Start of Source material
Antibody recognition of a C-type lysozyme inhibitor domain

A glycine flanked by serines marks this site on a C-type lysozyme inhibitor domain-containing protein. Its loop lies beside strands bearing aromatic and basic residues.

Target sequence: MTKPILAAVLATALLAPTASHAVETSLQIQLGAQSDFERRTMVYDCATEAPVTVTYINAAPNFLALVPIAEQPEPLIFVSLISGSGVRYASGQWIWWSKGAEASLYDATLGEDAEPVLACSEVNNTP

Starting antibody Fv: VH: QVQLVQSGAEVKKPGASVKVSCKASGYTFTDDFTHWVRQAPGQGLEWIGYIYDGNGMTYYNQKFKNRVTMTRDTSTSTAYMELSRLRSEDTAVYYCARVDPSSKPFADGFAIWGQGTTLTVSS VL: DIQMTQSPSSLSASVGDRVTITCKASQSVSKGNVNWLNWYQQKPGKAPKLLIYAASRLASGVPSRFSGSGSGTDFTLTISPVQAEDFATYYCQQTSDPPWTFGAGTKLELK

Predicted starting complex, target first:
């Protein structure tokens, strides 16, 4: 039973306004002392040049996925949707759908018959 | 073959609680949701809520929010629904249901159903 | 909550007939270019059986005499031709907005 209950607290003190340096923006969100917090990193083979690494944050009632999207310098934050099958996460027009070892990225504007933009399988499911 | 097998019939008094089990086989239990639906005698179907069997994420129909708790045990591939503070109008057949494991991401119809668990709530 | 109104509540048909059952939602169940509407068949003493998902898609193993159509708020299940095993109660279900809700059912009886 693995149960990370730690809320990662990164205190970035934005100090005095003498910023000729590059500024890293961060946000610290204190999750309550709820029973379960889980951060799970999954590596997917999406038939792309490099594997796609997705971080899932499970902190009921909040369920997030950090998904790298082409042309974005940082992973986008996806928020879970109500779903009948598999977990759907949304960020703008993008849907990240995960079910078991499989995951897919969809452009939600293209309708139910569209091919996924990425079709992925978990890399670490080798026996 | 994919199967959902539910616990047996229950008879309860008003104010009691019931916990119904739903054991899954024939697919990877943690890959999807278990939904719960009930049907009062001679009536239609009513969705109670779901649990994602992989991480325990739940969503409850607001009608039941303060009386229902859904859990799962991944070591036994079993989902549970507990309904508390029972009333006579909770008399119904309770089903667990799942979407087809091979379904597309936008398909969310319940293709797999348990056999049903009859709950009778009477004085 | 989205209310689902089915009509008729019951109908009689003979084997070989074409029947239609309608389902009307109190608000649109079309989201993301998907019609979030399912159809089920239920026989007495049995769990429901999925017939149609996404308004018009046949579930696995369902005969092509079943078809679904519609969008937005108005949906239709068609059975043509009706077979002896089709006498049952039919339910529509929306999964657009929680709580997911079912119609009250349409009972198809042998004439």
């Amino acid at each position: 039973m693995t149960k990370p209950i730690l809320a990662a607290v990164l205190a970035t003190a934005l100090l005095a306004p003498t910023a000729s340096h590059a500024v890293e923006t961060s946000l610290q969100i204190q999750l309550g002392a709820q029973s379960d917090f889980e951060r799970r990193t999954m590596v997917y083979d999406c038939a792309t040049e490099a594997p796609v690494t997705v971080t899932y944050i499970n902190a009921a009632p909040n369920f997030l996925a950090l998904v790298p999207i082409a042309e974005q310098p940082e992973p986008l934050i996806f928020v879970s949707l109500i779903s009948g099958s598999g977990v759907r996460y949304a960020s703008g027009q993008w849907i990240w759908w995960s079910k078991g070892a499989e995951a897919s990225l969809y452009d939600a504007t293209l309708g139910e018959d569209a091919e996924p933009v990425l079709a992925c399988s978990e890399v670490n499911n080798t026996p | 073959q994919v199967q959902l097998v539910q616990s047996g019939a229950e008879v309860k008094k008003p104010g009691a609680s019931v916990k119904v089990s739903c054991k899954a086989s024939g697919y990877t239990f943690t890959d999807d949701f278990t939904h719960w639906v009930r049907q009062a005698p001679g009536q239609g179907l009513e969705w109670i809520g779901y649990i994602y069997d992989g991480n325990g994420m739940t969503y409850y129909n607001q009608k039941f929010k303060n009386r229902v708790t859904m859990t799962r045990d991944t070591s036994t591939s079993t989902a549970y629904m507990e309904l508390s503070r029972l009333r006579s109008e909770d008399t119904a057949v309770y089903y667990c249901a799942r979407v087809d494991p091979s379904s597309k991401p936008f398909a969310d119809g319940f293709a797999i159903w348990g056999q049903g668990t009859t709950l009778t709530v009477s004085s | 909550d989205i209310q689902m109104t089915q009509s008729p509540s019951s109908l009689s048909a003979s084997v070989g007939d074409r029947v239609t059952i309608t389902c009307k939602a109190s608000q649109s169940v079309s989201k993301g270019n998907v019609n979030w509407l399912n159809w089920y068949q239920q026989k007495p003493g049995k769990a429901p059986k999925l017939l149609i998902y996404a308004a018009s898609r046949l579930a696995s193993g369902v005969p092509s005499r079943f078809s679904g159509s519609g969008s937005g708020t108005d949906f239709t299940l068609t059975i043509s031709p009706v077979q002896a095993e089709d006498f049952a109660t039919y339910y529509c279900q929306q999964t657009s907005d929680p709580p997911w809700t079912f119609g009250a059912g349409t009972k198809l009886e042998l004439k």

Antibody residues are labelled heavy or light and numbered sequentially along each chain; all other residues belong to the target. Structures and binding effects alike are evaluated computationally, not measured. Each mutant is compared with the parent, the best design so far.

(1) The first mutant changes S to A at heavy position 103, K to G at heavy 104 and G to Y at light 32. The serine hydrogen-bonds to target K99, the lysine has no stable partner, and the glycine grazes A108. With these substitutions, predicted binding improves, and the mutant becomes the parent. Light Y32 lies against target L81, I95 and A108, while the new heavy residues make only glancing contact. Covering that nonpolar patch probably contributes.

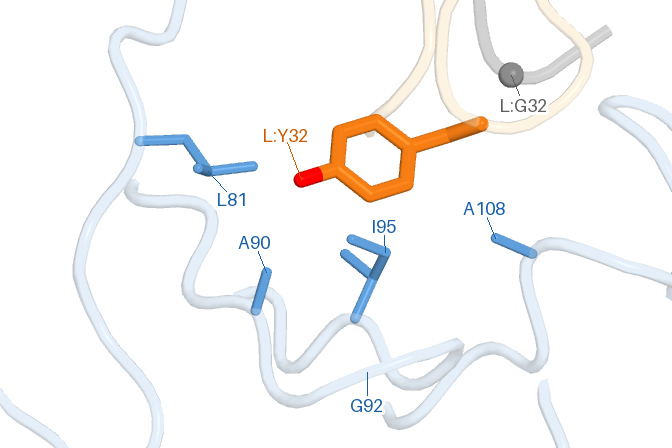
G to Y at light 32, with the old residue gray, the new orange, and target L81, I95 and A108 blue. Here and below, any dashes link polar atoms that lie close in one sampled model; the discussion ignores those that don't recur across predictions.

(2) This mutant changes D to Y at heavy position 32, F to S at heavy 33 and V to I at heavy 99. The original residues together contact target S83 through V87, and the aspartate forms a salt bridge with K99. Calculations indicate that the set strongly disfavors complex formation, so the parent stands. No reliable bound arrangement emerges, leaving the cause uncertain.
End of Source material
■ Work required:
Your answer should consist of the lines from the line with "A glycine flanked" to the line with "Predicted starting complex, target" above, repeated exactly, both ends included.

■ Task answer:
A glycine flanked by serines marks this site on a C-type lysozyme inhibitor domain-containing protein. Its loop lies beside strands bearing aromatic and basic residues.

Target sequence: MTKPILAAVLATALLAPTASHAVETSLQIQLGAQSDFERRTMVYDCATEAPVTVTYINAAPNFLALVPIAEQPEPLIFVSLISGSGVRYASGQWIWWSKGAEASLYDATLGEDAEPVLACSEVNNTP

Starting antibody Fv: VH: QVQLVQSGAEVKKPGASVKVSCKASGYTFTDDFTHWVRQAPGQGLEWIGYIYDGNGMTYYNQKFKNRVTMTRDTSTSTAYMELSRLRSEDTAVYYCARVDPSSKPFADGFAIWGQGTTLTVSS VL: DIQMTQSPSSLSASVGDRVTITCKASQSVSKGNVNWLNWYQQKPGKAPKLLIYAASRLASGVPSRFSGSGSGTDFTLTISPVQAEDFATYYCQQTSDPPWTFGAGTKLELK

Predicted starting complex, target first:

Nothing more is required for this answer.